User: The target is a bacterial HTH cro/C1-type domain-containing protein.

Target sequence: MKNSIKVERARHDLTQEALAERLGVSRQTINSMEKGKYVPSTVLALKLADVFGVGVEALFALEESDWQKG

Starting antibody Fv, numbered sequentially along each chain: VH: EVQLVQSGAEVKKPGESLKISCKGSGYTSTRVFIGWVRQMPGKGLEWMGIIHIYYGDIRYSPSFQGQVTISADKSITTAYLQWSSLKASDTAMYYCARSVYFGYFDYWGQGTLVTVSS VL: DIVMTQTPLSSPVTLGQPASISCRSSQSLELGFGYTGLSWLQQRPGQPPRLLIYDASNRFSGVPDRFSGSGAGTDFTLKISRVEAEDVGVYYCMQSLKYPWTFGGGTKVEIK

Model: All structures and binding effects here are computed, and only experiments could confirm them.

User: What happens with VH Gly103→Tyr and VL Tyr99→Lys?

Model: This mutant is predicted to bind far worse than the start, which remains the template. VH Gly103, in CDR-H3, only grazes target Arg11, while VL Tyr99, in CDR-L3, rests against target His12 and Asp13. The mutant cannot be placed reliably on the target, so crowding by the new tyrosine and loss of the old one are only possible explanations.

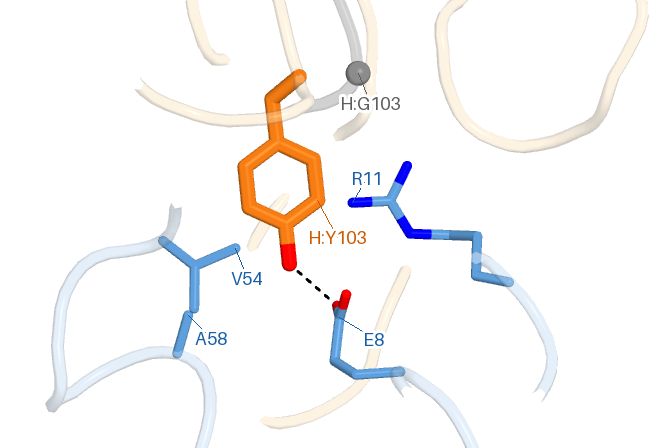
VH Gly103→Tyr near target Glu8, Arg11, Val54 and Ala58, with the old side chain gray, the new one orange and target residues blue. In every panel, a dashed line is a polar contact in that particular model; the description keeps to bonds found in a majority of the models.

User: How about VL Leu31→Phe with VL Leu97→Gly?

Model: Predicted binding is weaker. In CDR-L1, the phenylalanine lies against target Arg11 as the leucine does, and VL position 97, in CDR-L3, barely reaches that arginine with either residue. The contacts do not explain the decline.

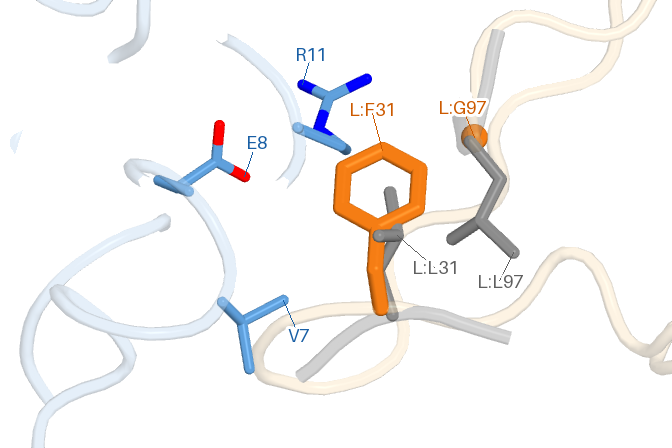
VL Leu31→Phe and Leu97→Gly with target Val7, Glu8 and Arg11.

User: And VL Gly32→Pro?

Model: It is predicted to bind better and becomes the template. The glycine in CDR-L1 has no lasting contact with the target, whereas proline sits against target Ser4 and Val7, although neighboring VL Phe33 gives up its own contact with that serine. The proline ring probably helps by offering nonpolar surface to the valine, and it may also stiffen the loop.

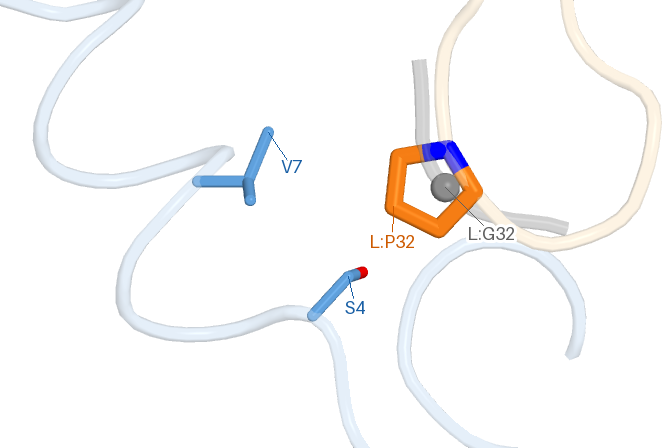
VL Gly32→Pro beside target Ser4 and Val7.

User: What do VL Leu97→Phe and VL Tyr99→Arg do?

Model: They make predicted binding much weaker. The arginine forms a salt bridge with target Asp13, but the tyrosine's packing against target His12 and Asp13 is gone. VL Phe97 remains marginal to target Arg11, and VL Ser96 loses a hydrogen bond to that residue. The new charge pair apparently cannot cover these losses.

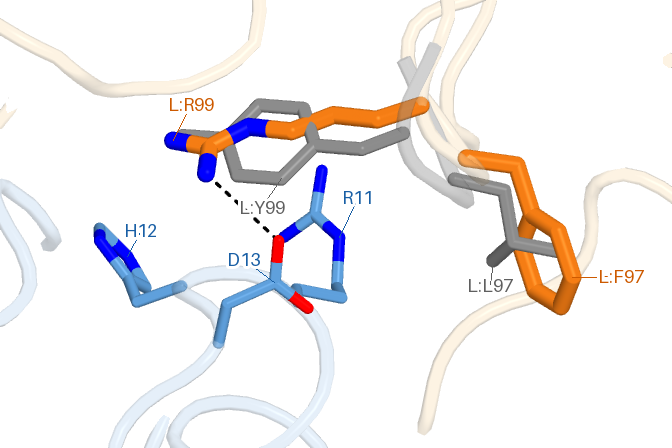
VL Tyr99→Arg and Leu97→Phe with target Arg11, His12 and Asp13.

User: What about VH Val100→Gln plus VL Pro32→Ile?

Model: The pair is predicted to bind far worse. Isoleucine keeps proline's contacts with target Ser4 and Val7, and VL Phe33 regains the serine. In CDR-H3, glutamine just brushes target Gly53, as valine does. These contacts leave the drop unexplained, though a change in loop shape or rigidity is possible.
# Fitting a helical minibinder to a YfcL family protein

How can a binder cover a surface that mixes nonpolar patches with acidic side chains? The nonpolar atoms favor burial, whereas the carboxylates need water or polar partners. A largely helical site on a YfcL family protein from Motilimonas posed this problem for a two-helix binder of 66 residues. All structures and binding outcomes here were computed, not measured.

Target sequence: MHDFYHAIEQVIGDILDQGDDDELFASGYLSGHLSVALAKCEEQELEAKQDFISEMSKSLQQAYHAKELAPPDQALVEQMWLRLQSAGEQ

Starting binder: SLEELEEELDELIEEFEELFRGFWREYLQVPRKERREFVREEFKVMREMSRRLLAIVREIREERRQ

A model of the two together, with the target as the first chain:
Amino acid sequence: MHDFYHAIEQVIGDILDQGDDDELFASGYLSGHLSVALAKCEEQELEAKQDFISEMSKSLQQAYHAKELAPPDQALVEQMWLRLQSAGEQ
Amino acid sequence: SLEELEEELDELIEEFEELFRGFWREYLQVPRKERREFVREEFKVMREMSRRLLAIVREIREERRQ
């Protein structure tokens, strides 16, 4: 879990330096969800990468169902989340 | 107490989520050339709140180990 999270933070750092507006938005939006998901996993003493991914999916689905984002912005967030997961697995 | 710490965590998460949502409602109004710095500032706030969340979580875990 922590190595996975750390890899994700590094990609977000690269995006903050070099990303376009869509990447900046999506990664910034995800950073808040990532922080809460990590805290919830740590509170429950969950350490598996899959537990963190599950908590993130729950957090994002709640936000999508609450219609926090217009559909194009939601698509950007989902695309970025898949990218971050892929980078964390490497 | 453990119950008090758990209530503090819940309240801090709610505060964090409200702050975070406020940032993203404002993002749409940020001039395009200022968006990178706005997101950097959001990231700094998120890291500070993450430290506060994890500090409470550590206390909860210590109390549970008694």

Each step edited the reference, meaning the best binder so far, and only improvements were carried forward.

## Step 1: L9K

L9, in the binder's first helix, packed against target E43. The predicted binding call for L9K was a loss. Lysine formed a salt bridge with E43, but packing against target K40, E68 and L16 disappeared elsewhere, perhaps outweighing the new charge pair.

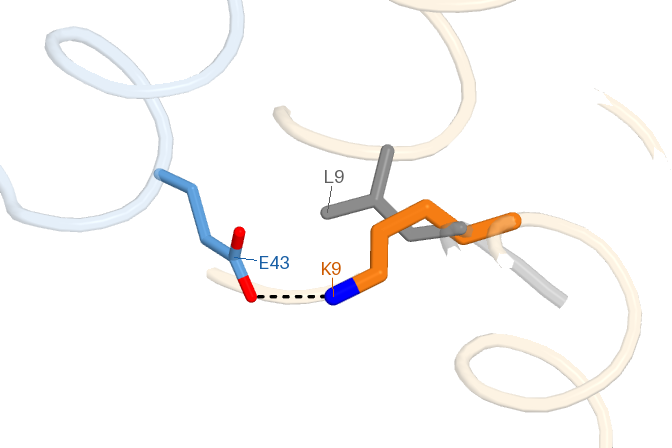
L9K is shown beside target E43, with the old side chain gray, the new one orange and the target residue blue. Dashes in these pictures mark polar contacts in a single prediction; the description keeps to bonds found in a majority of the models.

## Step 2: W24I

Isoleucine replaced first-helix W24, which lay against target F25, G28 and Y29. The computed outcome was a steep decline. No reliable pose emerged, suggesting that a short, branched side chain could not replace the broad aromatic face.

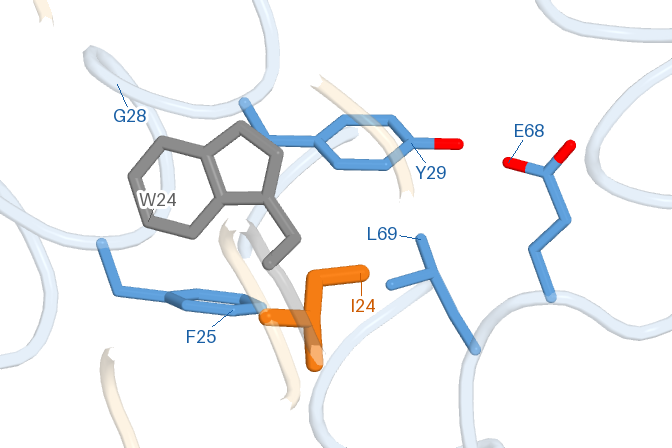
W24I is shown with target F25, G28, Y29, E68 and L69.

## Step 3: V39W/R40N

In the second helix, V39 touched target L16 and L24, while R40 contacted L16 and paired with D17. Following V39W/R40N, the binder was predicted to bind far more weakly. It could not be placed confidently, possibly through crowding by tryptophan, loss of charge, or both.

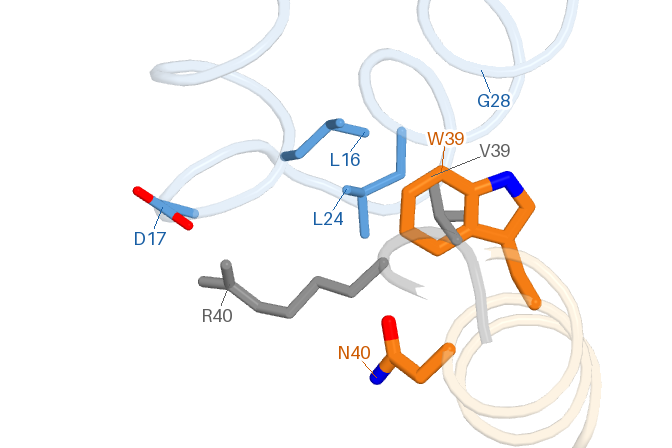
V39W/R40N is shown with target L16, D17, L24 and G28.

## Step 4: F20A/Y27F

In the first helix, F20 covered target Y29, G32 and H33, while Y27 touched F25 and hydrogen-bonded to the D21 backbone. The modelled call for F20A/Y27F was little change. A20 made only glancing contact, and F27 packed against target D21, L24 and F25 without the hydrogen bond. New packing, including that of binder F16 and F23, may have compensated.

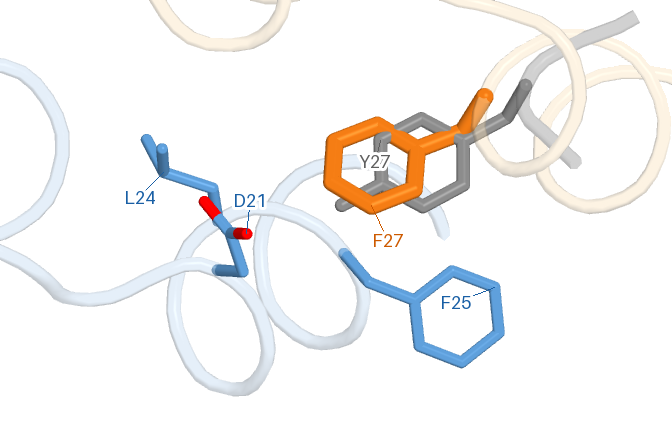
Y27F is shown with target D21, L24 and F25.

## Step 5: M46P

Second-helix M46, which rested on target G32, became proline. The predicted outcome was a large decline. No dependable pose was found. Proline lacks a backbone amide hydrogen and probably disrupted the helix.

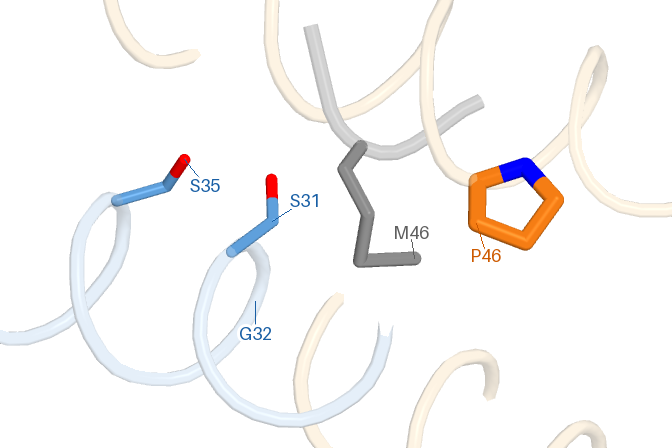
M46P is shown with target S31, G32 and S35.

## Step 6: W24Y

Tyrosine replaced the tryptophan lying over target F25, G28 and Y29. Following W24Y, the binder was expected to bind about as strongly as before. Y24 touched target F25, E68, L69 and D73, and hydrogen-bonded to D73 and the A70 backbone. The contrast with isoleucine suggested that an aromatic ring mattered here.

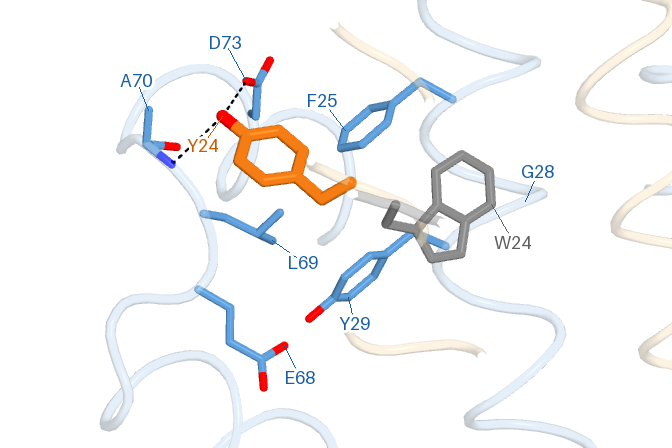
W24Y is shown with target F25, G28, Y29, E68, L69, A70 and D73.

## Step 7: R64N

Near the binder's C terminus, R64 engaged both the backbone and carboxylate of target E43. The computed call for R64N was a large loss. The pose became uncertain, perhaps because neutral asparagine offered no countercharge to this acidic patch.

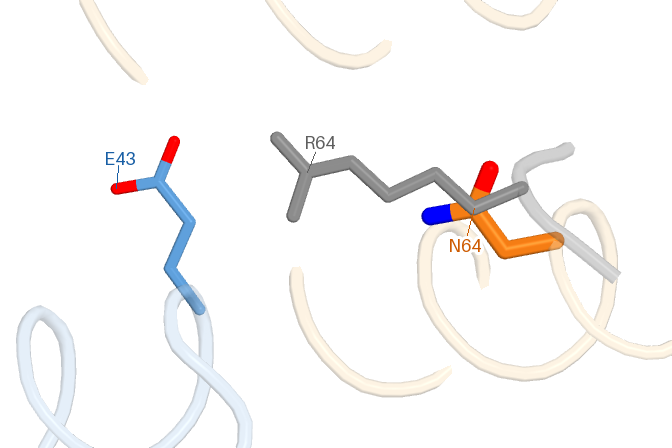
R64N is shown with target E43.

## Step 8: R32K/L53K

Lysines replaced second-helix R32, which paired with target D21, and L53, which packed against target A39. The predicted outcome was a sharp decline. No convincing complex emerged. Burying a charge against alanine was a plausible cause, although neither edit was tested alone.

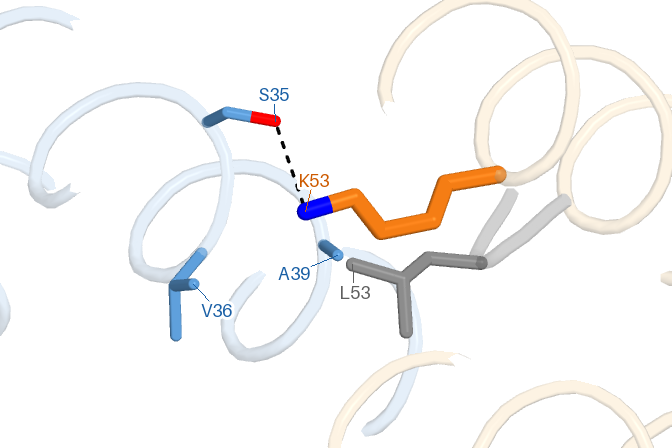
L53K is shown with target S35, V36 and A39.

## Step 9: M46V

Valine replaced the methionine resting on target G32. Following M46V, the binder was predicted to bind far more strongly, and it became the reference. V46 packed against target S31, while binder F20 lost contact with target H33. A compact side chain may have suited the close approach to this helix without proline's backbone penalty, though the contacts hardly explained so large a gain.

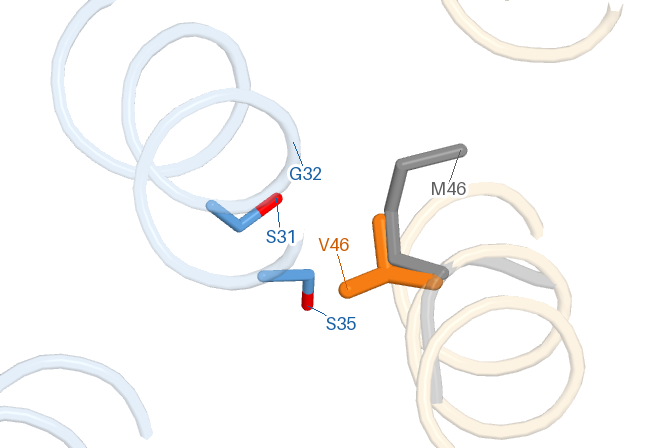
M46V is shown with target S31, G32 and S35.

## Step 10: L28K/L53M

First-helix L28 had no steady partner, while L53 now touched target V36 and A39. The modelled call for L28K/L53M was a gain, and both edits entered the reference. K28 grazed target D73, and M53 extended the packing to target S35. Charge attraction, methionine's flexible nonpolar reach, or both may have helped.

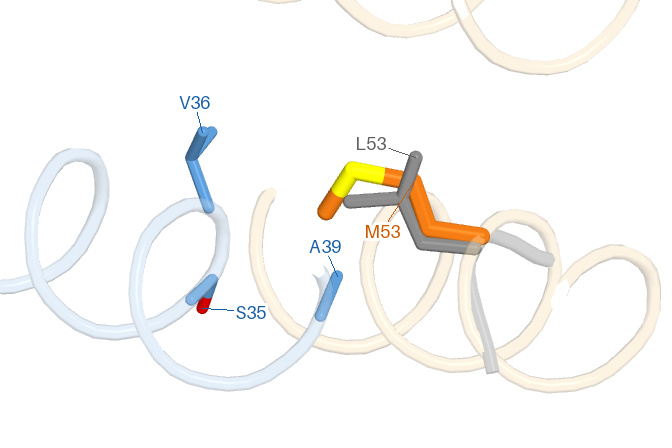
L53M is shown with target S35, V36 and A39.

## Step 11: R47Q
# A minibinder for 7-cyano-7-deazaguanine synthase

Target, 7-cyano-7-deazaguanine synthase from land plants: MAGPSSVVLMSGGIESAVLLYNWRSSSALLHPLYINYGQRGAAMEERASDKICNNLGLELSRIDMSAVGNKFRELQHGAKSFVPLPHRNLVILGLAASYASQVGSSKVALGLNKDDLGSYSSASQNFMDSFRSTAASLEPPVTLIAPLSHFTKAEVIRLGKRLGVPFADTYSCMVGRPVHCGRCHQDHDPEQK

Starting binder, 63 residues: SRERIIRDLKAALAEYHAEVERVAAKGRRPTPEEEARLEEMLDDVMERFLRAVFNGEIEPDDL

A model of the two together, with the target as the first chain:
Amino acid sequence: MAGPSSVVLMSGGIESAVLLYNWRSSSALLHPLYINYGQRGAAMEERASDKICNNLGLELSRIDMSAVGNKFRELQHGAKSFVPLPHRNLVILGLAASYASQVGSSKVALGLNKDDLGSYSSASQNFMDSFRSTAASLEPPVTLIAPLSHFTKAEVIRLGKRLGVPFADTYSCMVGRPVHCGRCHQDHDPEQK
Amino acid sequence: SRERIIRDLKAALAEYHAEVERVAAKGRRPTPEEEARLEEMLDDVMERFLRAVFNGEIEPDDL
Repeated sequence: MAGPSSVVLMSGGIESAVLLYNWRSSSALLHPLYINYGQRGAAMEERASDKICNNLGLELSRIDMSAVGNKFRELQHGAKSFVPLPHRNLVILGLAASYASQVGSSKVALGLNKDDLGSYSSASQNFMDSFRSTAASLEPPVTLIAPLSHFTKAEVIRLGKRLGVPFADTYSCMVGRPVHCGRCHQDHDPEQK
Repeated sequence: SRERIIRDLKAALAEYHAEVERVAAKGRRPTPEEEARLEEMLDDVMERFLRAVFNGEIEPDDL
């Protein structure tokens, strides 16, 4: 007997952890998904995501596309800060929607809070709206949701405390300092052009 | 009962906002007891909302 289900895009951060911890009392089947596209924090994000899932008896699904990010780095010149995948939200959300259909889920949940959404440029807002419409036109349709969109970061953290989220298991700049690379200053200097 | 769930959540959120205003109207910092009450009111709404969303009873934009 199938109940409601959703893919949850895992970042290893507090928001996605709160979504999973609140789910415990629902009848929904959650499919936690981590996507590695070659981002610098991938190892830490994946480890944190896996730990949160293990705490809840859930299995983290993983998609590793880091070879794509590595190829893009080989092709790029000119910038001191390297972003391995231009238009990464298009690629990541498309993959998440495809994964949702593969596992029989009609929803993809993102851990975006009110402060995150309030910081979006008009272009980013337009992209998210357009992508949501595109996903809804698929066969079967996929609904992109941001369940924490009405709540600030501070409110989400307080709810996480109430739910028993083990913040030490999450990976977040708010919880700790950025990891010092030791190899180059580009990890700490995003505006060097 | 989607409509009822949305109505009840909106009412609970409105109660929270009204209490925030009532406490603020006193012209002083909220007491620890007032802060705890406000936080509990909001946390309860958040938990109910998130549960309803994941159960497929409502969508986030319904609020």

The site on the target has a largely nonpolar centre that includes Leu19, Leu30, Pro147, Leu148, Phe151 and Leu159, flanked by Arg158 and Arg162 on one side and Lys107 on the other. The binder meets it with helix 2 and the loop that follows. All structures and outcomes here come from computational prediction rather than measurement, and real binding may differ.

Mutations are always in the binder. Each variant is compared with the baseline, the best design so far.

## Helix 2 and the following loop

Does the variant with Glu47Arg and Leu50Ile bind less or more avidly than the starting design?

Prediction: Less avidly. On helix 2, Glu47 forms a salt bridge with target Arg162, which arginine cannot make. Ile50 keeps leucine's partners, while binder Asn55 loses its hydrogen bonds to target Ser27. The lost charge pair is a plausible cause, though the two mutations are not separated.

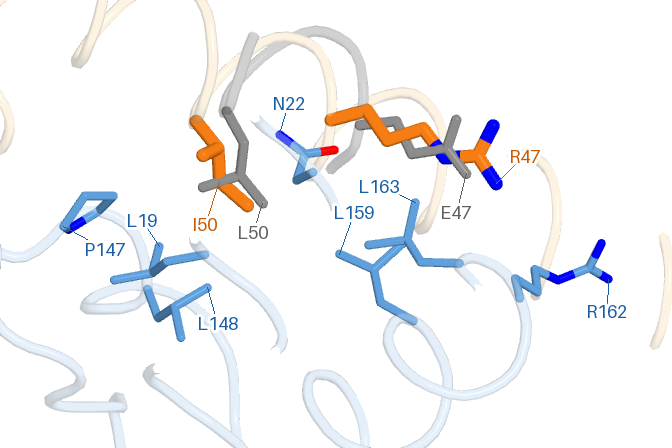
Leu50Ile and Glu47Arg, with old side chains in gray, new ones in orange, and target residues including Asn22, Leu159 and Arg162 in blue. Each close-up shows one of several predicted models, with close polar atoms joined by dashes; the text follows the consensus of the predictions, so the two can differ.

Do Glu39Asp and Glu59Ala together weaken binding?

####################

What to work on >> Every line of the entries above that holds "best" should be copied out.

Task solution >>
Each step edited the reference, meaning the best binder so far, and only improvements were carried forward.
Mutations are always in the binder. Each variant is compared with the baseline, the best design so far.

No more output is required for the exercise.